Con todo respeto

Haciendo el caldo gordo

En  nuestro paìs no ha habido quien no haya atestiguado como ha proliferado la difusión y consumo de los denominados productos milagro, y qué decir de comida chatarra. Y es que, sobre los primeros, durante los últimos tiempos han sido miles los nombres y tipos de productos que camuflados en sí mismos han desfilado flagrantemente en los medios como resultado de la permisividad de las autoridades y, sobre todo, al convertirse en un muy atractivo negocio económico para sus creadores, dueños y beneficiarios.

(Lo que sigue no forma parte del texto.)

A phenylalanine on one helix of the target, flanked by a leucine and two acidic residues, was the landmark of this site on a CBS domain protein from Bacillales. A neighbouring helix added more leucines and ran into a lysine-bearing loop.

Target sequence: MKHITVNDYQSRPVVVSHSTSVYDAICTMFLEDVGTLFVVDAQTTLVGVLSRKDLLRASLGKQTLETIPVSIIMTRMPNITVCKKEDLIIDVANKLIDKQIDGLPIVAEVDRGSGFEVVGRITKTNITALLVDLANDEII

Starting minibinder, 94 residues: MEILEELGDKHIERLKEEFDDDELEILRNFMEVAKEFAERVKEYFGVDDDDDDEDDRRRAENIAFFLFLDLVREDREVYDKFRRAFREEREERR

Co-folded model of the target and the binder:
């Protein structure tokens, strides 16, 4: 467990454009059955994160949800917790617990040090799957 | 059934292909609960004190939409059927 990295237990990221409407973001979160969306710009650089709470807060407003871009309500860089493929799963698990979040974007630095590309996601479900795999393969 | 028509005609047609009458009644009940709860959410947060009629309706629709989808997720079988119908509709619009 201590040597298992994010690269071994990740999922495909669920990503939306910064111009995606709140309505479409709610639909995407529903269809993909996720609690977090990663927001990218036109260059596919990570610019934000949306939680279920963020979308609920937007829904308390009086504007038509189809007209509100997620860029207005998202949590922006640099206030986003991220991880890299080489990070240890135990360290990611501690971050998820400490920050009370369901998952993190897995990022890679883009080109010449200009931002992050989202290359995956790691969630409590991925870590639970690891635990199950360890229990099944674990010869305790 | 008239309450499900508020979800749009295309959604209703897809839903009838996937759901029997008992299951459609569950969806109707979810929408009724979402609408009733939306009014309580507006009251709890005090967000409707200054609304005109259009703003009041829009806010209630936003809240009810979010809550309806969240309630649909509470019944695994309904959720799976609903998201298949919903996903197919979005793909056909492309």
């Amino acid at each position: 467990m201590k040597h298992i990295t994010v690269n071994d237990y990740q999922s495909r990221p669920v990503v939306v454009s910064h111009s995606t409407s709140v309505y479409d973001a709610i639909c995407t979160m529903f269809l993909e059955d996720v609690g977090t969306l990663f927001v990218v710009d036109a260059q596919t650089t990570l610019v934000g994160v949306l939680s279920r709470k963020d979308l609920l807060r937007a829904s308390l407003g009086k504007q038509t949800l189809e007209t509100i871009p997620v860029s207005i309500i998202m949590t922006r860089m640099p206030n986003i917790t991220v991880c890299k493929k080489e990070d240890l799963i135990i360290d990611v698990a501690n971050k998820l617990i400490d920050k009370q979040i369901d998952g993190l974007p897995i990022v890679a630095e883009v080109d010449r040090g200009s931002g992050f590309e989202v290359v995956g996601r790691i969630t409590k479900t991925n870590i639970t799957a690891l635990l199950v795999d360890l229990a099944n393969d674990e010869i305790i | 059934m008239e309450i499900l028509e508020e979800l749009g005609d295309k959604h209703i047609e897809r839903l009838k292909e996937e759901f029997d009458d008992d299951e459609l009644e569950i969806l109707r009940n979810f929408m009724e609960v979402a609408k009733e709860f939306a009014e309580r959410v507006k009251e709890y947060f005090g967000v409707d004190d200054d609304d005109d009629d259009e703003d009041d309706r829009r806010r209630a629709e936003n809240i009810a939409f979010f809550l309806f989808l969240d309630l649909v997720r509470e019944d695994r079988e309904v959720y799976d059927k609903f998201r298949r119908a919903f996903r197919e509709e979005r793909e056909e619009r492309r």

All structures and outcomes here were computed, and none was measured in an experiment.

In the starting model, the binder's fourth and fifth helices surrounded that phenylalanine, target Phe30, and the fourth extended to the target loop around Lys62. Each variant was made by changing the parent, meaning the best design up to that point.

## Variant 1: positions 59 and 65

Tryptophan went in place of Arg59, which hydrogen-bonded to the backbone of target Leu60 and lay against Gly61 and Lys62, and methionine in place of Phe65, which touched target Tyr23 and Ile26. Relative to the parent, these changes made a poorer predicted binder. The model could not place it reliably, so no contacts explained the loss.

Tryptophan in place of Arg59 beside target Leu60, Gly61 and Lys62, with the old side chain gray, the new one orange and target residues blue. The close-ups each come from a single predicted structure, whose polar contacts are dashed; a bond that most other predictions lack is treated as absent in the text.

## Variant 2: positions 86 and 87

Asimismo, hasta ahora, no se tienen datos fiables de que alguno de los millones de incautos consumidores hayan visto cumplidas tales ofertas, pero paradójicamente si se ha sabido de cuantiosas quejas por la falta de seriedad de las empresas fabricantes.

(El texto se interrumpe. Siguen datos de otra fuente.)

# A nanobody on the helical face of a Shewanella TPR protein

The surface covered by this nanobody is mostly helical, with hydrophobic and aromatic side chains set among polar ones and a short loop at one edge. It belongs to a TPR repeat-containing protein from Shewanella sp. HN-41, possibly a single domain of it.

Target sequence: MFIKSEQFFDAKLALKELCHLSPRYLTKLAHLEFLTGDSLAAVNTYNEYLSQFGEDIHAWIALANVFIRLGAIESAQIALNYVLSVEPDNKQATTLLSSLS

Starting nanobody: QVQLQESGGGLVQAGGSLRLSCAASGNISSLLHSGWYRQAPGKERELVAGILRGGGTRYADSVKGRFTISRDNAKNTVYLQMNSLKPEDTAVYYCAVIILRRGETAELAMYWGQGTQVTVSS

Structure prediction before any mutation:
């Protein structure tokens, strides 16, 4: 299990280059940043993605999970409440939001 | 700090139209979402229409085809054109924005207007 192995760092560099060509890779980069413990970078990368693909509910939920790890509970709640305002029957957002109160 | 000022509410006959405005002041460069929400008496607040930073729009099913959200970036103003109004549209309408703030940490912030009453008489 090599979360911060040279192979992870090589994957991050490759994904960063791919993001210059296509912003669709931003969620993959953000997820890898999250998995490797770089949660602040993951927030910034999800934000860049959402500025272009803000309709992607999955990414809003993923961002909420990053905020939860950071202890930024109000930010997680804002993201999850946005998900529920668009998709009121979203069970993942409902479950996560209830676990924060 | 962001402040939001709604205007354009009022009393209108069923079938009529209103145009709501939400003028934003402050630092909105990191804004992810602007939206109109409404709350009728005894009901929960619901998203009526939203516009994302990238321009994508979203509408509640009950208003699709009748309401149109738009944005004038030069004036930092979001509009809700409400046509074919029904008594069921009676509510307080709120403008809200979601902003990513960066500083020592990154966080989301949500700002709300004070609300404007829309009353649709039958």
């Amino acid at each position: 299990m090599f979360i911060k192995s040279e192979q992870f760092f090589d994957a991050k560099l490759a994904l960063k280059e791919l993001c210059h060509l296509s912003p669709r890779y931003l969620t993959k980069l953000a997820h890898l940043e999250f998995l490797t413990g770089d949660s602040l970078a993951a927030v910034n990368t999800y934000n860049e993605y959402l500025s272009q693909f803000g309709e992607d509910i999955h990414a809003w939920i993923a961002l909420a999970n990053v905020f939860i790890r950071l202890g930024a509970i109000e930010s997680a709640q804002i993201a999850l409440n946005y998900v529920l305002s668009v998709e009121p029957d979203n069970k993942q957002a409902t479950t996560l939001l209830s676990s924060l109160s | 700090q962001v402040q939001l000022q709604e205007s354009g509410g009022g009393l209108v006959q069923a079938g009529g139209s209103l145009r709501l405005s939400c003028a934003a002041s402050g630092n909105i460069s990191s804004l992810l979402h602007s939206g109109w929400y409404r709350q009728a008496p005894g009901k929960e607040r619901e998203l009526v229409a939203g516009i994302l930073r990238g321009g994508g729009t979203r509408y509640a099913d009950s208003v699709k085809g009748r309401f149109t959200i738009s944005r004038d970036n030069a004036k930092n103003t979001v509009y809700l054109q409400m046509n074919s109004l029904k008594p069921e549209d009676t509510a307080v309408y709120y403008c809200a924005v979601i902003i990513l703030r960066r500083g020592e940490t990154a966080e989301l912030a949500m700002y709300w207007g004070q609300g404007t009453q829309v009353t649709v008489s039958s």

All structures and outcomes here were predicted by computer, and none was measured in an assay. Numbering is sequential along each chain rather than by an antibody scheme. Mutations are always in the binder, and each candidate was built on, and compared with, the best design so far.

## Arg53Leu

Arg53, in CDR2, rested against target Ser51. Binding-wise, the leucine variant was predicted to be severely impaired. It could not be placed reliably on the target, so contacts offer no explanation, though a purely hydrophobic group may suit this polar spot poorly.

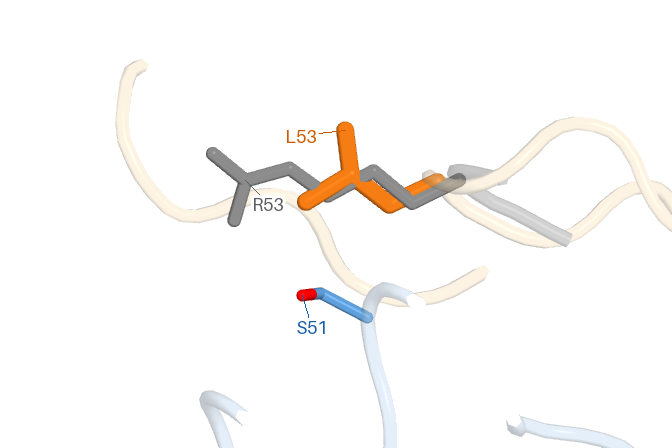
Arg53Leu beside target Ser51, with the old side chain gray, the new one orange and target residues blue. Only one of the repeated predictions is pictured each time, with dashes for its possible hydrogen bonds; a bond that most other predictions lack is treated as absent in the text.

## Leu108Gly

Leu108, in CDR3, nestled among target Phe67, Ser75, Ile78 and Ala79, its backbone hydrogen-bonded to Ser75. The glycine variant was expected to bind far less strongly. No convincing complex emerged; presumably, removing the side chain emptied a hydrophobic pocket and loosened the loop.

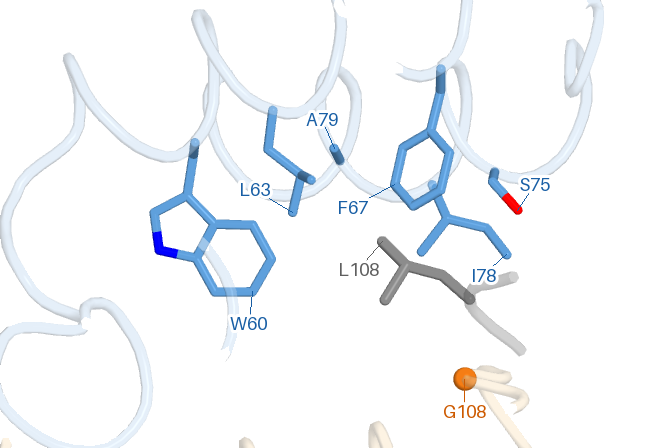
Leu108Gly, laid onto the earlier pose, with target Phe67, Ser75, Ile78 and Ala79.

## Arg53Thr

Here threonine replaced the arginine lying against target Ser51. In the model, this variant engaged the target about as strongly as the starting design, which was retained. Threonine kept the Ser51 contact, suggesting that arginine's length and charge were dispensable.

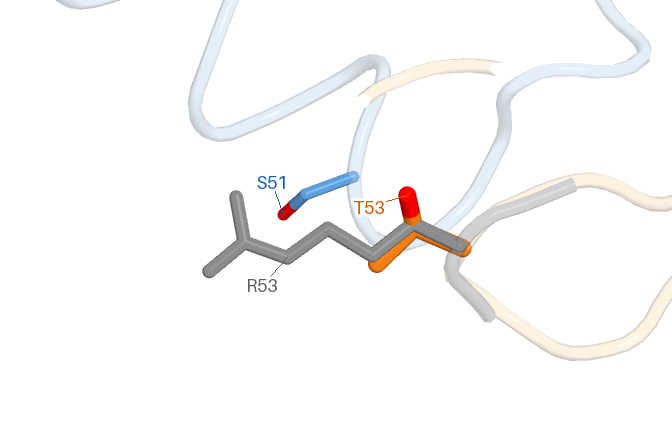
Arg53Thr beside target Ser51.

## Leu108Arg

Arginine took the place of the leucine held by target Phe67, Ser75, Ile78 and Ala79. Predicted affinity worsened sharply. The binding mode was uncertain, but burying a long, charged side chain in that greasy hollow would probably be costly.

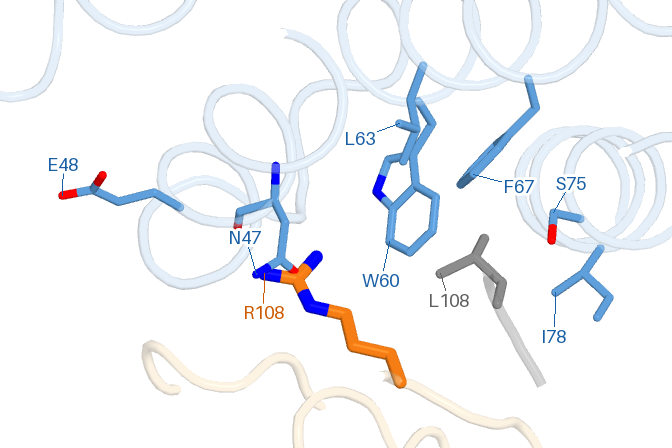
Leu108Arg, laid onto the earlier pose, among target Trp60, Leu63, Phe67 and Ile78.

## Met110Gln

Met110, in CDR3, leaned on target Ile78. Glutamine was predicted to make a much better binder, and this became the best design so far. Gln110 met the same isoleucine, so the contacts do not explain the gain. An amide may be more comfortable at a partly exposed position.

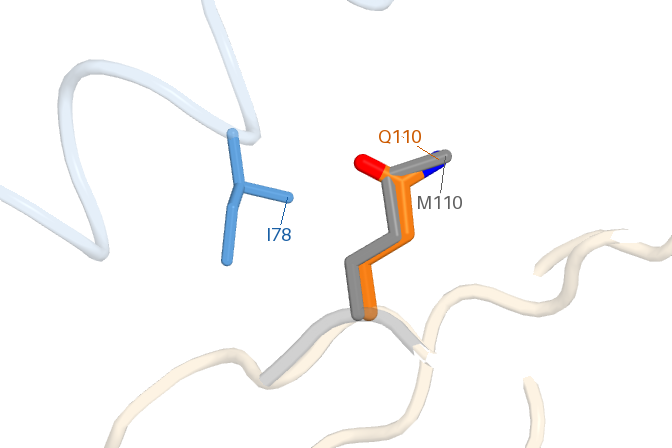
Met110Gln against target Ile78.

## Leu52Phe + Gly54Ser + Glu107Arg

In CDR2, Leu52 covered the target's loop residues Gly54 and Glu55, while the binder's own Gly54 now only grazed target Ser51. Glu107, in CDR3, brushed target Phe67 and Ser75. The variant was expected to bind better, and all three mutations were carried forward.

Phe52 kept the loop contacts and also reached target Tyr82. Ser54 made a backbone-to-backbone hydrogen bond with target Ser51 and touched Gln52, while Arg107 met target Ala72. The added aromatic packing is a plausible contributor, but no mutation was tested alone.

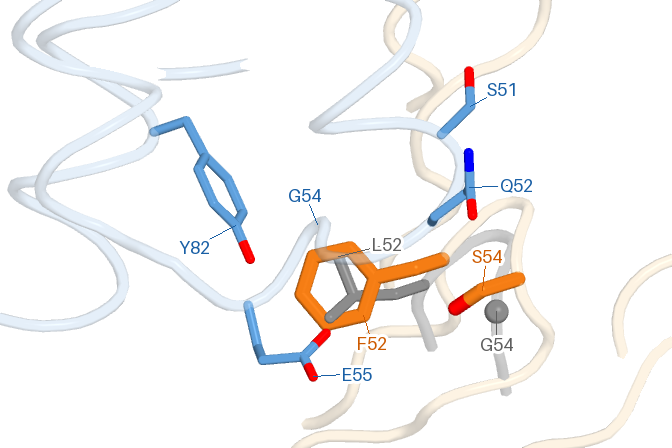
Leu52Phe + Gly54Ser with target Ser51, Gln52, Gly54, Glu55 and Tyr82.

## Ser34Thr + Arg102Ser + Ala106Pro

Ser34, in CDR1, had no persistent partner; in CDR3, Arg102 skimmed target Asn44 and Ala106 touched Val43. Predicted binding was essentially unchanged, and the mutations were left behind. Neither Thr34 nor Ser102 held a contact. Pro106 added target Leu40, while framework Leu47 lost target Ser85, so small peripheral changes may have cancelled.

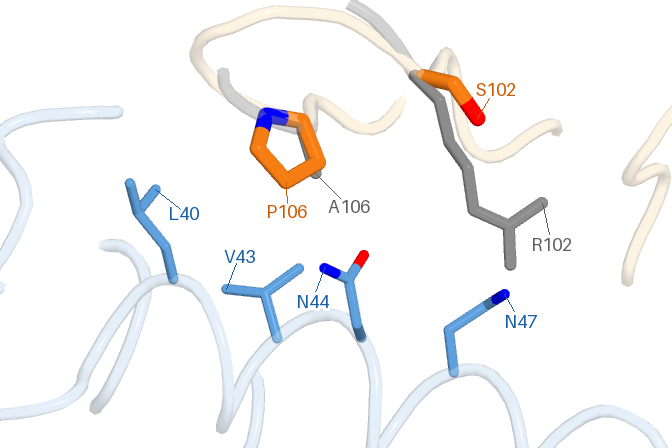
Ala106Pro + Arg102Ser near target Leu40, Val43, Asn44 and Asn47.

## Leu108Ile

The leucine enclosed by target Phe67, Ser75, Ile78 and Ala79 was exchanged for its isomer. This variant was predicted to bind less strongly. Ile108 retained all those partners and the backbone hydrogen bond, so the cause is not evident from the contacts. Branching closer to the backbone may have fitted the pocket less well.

Y es que, a decir de algunos, en el listado de este tipo de productos se encuentran aquellos que ofrecen eliminar peso de la noche a la mañana, mejorar la condición física sin realizar esfuerzo alguno, erradicar problemas de salud que al día de hoy ni siquiera se corrigen en un quirófano, y hasta aquellos que, temerariamente, ofrecen resolver de tajo hasta los más incomodos problemas de alcoba... increíble, no?

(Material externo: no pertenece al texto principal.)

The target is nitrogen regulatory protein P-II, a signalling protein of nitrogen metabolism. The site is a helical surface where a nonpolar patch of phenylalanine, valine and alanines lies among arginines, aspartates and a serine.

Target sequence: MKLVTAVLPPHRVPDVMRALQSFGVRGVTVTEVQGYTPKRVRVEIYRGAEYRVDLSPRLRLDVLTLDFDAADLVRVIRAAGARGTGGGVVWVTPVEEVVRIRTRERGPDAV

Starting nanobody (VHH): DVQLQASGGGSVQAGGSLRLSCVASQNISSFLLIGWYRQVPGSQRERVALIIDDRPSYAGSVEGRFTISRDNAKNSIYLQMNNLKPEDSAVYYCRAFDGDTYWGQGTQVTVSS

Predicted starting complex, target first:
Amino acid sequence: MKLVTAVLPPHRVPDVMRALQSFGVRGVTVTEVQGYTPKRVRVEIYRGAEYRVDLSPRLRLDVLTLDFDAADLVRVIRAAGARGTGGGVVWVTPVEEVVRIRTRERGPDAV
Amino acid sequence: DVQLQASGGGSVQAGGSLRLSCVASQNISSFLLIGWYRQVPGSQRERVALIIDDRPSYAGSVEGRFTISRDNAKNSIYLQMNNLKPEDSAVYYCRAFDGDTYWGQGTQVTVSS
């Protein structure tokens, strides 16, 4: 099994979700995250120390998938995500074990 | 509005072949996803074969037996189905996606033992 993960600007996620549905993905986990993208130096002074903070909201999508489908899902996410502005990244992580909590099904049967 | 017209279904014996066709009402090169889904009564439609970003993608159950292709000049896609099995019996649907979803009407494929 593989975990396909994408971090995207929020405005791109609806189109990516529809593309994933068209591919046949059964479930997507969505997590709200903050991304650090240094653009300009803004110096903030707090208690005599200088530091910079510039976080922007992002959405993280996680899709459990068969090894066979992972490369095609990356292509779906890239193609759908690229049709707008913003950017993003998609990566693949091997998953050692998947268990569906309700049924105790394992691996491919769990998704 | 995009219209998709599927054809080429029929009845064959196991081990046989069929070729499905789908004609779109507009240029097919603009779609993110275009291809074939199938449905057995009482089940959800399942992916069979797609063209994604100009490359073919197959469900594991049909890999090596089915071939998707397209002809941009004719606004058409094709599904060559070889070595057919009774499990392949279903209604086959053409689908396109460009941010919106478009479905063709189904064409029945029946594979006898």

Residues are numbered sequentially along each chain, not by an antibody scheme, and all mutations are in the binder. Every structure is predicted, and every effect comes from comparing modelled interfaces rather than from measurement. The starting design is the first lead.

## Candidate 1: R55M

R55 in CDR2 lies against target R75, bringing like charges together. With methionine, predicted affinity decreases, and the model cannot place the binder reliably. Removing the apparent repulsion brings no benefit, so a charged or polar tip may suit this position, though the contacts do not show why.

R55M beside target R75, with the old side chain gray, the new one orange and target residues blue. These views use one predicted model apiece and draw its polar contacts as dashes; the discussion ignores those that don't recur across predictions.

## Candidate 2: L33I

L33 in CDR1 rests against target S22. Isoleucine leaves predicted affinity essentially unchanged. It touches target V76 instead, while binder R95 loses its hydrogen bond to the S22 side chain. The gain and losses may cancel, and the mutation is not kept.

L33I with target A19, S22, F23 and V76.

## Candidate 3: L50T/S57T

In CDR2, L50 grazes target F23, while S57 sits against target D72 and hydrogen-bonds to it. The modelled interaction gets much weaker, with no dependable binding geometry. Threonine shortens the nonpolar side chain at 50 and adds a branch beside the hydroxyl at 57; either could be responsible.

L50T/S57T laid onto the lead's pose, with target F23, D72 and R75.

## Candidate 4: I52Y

Curiosamente, en este tipo de casos, las demandas que los afectados han planteado, no se han caracterizado por ser del tipo de las que solicitan la devolución de su dinero: no; las quejas han tenido como constante la amable petición de que les sean solventados los gastos en que incurrió el consumidor para que le fuera entregado el producto en su domicilio.

Al respecto, las autoridades no solo no han asumido su papel, sino que, penosamente, argumentan que todo esto es resultado de una serie de vacíos legales en materia de regulación del mercado y de los medios. De modo más penoso aún, no ha faltado autoridad que haya intentado responsabilizar a los afectados, sugiriendo que los consumidores escogen de modo libre el tipo de producto que, a fin de cuentas, lo adquieren por que “es de su agrado y de su conveniencia”.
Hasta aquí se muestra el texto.